ASSIGNMENT »
Take the entries below and print only the lines from the one with "The starting binder, 94" through the one with "Structure prediction before", exactly as they stand, both ends included.

DATA TO USE »
--------------------

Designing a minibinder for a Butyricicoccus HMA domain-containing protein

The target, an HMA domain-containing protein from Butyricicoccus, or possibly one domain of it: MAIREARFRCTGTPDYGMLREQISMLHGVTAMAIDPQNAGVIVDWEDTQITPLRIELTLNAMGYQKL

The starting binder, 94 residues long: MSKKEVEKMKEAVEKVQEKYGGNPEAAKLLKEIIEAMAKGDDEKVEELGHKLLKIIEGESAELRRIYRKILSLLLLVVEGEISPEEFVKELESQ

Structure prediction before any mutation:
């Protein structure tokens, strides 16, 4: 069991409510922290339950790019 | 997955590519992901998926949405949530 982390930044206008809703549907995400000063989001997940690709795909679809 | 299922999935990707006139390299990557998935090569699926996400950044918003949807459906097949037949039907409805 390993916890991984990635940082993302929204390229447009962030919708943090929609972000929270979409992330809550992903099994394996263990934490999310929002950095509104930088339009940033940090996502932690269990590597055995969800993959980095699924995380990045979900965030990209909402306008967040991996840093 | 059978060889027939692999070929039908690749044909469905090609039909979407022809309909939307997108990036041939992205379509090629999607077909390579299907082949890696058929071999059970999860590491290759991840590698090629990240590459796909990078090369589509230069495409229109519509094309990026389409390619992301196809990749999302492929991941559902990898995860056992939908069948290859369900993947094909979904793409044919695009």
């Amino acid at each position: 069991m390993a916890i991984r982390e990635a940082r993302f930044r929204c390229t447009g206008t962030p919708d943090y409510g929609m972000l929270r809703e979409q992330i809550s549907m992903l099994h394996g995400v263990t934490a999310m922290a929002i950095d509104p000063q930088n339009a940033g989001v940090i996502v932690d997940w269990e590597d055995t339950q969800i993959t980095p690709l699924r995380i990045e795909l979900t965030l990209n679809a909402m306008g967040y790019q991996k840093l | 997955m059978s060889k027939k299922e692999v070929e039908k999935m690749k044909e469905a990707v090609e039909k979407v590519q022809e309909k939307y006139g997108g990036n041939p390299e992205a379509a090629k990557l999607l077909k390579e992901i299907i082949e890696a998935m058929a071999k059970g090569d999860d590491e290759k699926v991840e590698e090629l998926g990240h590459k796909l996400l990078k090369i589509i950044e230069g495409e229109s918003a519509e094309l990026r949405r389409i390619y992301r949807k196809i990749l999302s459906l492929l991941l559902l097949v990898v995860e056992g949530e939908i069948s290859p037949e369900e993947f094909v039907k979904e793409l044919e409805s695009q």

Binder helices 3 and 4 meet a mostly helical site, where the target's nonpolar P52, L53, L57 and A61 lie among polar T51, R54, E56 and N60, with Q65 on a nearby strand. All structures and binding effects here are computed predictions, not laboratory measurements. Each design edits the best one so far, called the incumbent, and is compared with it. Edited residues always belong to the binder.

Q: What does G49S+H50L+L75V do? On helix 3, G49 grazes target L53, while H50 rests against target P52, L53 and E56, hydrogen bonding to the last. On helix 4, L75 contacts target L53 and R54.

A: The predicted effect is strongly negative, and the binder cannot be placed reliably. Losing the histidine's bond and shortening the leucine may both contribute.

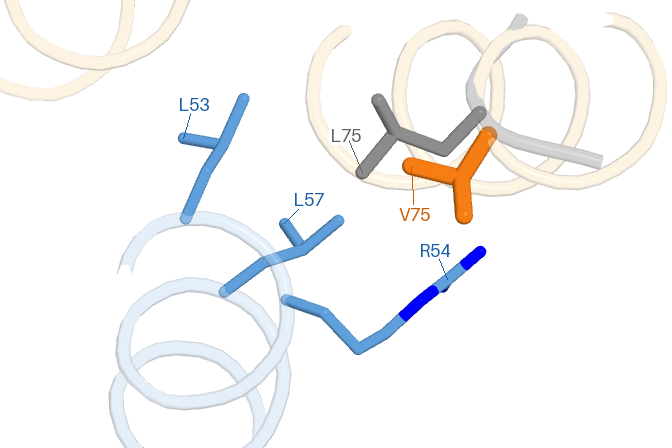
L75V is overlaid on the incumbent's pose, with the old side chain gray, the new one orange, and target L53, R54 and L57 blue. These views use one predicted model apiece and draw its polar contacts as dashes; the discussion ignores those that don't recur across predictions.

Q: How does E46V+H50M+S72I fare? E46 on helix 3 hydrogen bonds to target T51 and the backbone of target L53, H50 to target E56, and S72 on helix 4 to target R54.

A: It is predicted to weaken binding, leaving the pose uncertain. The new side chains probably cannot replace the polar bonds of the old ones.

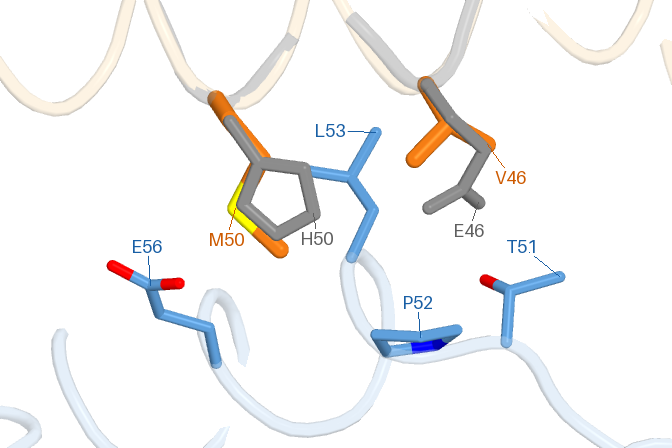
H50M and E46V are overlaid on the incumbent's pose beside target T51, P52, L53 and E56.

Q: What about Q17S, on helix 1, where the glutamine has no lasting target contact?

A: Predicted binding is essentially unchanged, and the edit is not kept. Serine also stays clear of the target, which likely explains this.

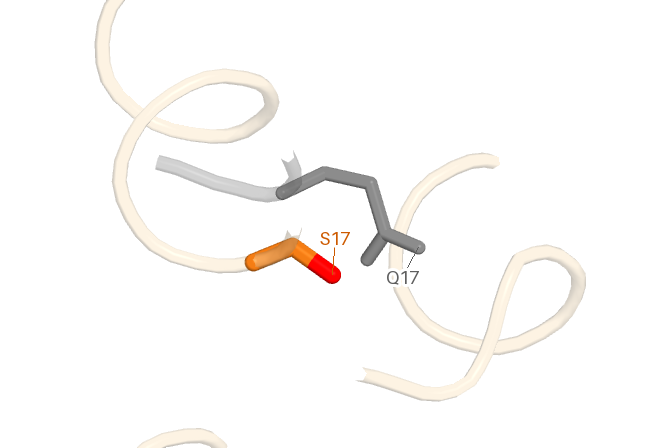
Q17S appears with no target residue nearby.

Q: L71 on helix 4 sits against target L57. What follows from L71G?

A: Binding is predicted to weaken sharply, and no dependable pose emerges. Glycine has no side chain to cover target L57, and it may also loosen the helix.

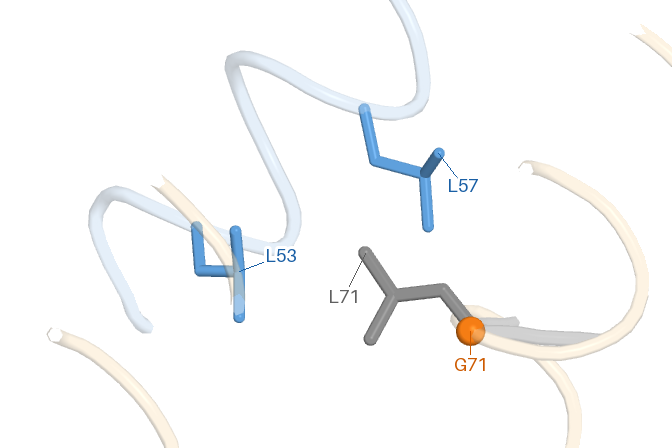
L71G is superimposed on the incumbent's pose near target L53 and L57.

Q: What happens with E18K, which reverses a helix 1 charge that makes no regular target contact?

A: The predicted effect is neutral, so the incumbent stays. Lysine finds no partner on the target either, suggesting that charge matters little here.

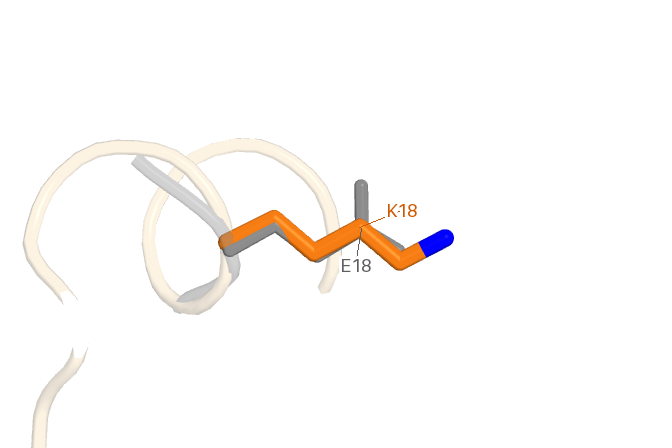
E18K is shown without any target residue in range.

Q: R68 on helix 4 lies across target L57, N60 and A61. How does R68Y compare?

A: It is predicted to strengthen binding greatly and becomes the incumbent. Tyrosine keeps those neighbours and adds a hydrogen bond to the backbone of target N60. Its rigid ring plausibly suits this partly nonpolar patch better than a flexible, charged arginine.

--------------------

FINAL ANSWER »
The starting binder, 94 residues long: MSKKEVEKMKEAVEKVQEKYGGNPEAAKLLKEIIEAMAKGDDEKVEELGHKLLKIIEGESAELRRIYRKILSLLLLVVEGEISPEEFVKELESQ

Structure prediction before any mutation:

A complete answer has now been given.